2. Presiden Israel minta pemerintah hentikan kekerasan di Tepi Barat
Serangan ini juga memicu kecaman tak biasa dari para pemimpin Israel. Presiden Isaac Herzog, dalam pernyataannya di platform X, mendesak pemerintah untuk mengambil tindakan tegas guna memberantas kejadian semacam itu. Letnan Jenderal Eyal Zamir dari militer Israel juga menyebut serangan itu bertentangan dengan nilai-nilai mereka.
Dilansir dari CNN, militer Israel menyatakan telah mengerahkan pasukannya ke lokasi kejadian untuk meninjau insiden dan melakukan pemeriksaan. Mereka mengaku telah menyerahkan kasus itu kepada kepolisian Israel untuk ditindaklanjuti.
Sementara itu, Perdana Menteri Benjamin Netanyahu hingga kini belum memberikan tanggapan atas serangan tersebut. Sejumlah anggota pemerintahan sayap kanannya diketahui telah secara terbuka mendorong upaya aneksasi Tepi Barat, wilayah yang diduduki Israel sejak 1967.
Lebih dari 500 ribu warga Israel tinggal di permukiman yang tersebar di Tepi Barat.
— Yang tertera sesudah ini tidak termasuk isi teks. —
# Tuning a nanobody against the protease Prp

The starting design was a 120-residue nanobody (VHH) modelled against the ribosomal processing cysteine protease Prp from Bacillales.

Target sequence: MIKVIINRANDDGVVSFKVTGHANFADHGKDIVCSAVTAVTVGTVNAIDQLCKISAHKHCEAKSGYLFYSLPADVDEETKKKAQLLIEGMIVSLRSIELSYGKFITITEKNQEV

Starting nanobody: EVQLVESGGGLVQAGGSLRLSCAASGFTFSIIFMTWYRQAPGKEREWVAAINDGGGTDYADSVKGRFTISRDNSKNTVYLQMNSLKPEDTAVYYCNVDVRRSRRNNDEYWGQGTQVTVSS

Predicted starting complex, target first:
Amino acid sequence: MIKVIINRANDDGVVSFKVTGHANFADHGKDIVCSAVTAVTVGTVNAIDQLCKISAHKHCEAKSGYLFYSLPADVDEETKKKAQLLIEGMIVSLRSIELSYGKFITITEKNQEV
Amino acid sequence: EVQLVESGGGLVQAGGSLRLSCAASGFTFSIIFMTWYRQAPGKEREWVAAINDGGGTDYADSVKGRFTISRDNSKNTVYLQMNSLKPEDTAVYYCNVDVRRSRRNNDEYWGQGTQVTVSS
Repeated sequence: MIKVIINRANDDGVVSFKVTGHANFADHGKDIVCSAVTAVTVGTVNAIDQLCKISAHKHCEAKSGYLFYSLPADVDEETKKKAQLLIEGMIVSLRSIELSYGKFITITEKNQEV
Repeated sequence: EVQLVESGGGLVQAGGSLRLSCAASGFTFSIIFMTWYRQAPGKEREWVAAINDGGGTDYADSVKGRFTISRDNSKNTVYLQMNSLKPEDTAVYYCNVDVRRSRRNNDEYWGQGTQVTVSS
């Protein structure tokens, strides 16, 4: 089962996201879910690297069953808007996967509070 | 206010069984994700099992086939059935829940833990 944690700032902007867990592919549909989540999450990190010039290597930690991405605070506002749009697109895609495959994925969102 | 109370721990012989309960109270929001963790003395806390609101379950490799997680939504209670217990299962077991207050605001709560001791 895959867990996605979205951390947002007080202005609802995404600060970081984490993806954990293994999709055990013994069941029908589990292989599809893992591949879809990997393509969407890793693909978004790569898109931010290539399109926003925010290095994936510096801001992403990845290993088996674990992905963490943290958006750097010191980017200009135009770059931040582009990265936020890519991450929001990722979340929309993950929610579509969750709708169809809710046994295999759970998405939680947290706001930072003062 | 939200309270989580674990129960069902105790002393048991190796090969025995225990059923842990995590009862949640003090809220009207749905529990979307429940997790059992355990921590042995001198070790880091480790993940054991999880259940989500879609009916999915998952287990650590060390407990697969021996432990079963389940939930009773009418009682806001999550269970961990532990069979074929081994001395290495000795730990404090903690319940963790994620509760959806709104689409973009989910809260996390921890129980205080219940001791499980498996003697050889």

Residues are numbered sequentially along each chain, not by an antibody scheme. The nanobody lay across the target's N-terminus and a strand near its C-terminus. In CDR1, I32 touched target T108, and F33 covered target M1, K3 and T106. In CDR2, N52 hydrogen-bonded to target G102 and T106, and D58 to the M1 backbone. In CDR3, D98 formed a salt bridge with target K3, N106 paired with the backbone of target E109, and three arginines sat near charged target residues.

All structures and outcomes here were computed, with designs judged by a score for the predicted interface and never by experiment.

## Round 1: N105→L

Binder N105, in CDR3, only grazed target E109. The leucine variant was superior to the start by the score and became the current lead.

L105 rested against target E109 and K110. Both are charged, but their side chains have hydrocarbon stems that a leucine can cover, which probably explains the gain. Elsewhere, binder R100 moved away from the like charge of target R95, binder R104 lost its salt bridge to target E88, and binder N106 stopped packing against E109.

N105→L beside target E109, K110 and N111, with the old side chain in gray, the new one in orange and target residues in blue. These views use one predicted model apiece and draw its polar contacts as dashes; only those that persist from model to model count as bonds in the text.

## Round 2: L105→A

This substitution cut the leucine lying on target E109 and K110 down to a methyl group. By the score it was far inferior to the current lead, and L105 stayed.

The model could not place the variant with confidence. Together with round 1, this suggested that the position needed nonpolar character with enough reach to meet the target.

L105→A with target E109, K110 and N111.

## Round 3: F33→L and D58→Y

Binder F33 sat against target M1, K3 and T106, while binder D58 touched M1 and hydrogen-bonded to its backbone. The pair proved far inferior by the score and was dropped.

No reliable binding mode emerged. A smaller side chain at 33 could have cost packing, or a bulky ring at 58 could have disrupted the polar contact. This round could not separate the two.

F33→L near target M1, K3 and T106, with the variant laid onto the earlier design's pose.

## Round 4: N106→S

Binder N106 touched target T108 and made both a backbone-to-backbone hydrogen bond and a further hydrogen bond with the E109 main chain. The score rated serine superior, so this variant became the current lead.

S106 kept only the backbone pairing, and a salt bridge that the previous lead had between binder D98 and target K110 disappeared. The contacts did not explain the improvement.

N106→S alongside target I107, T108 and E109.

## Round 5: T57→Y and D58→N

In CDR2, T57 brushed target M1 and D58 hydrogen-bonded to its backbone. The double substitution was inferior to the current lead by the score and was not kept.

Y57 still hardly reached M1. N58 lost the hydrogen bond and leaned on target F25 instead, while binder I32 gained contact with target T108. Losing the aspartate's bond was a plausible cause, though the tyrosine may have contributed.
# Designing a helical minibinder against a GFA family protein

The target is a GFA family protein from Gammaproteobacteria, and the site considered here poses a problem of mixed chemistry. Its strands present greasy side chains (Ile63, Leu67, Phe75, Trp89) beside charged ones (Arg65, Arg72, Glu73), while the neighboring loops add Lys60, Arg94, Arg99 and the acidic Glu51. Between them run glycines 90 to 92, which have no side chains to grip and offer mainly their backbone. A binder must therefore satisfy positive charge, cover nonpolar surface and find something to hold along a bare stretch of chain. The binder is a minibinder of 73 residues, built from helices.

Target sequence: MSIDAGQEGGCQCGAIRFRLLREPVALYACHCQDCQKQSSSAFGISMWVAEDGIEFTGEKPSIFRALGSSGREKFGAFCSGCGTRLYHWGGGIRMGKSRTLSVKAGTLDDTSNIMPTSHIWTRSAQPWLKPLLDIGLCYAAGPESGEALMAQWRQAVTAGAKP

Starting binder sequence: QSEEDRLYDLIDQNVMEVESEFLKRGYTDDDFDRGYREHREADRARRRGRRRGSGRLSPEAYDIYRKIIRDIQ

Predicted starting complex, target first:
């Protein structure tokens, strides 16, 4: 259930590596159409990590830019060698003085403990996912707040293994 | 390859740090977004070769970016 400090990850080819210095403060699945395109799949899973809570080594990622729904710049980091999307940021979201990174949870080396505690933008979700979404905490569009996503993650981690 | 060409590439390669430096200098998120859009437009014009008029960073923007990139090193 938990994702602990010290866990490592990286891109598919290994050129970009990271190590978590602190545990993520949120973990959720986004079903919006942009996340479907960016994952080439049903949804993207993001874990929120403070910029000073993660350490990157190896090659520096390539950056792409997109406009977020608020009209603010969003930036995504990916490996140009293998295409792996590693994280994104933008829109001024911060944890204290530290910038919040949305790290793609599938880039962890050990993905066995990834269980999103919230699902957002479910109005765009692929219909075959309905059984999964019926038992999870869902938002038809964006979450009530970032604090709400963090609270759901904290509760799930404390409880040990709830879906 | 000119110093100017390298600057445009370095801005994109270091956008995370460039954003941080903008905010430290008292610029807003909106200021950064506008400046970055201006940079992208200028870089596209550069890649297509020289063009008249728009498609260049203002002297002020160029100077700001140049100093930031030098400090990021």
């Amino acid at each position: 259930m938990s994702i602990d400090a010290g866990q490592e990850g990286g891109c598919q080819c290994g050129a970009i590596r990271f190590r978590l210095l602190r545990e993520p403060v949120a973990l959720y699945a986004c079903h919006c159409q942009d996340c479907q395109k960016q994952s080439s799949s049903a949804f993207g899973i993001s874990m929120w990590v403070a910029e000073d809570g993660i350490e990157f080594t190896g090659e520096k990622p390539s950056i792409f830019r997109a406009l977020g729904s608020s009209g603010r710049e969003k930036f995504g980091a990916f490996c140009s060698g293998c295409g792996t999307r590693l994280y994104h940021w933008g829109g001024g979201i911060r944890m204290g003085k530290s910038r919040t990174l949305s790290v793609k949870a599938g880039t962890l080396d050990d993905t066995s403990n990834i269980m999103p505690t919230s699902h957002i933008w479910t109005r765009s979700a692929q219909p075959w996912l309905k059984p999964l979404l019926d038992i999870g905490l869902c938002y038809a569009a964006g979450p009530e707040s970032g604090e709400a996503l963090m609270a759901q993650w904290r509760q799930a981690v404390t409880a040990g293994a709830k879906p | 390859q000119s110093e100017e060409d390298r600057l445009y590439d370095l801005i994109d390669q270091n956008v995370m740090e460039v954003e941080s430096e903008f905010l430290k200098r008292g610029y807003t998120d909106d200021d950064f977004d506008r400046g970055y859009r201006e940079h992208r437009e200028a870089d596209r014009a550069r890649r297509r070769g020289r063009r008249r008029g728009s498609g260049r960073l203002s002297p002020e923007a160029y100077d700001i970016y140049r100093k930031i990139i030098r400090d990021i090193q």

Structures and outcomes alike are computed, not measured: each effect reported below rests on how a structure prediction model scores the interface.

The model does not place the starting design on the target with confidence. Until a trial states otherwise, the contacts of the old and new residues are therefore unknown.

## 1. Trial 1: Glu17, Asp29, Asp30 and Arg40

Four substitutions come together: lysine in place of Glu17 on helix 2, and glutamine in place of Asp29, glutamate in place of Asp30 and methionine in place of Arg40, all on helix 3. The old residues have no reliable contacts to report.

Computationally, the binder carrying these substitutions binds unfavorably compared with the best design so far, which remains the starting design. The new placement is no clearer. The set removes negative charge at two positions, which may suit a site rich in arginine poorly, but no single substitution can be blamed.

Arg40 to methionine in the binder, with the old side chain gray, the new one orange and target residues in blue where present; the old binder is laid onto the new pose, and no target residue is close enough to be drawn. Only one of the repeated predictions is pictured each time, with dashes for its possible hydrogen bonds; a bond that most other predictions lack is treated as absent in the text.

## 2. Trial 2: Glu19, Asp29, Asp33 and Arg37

Seluruh permukiman tersebut dianggap ilegal menurut hukum internasional.
3. Sekitar 1.000 warga Palestina tewas akibat serangan pemukim dan tentara Israel di Tepi Barat sejak akhir 2023
Di kota Beit Ummar, dekat Hebron, dua anak Palestina dilaporkan tewas terkena tembakan pasukan Israel pada Kamis. Sebelumnya, pada Selasa (11/11/2025), puluhan pemukim membakar kendaraan dan properti lainnya milik warga Palestina di desa Beit Lid dan Deir Sharaf.
Kekerasan di Tepi Barat telah meningkat sejak perang di Gaza meletus pada Oktober 2023. Menurut Kementerian Kesehatan setempat, sedikitnya 1.000 warga Palestina telah tewas akibat serangan pemukim maupun tentara Israel sejak saat itu.
Pekan lalu, Kantor PBB untuk Koordinasi Urusan Kemanusiaan (OCHA) melaporkan bahwa pemukim Israel telah melancarkan sedikitnya 264 serangan pada Oktober, jumlah tertinggi sejak PBB mulai mencatat fenomena tersebut pada 2006. Serangan-serangan itu disebut berlangsung dengan persetujuan, dukungan, dan dalam beberapa kasus, melibatkan pasukan keamanan Israel.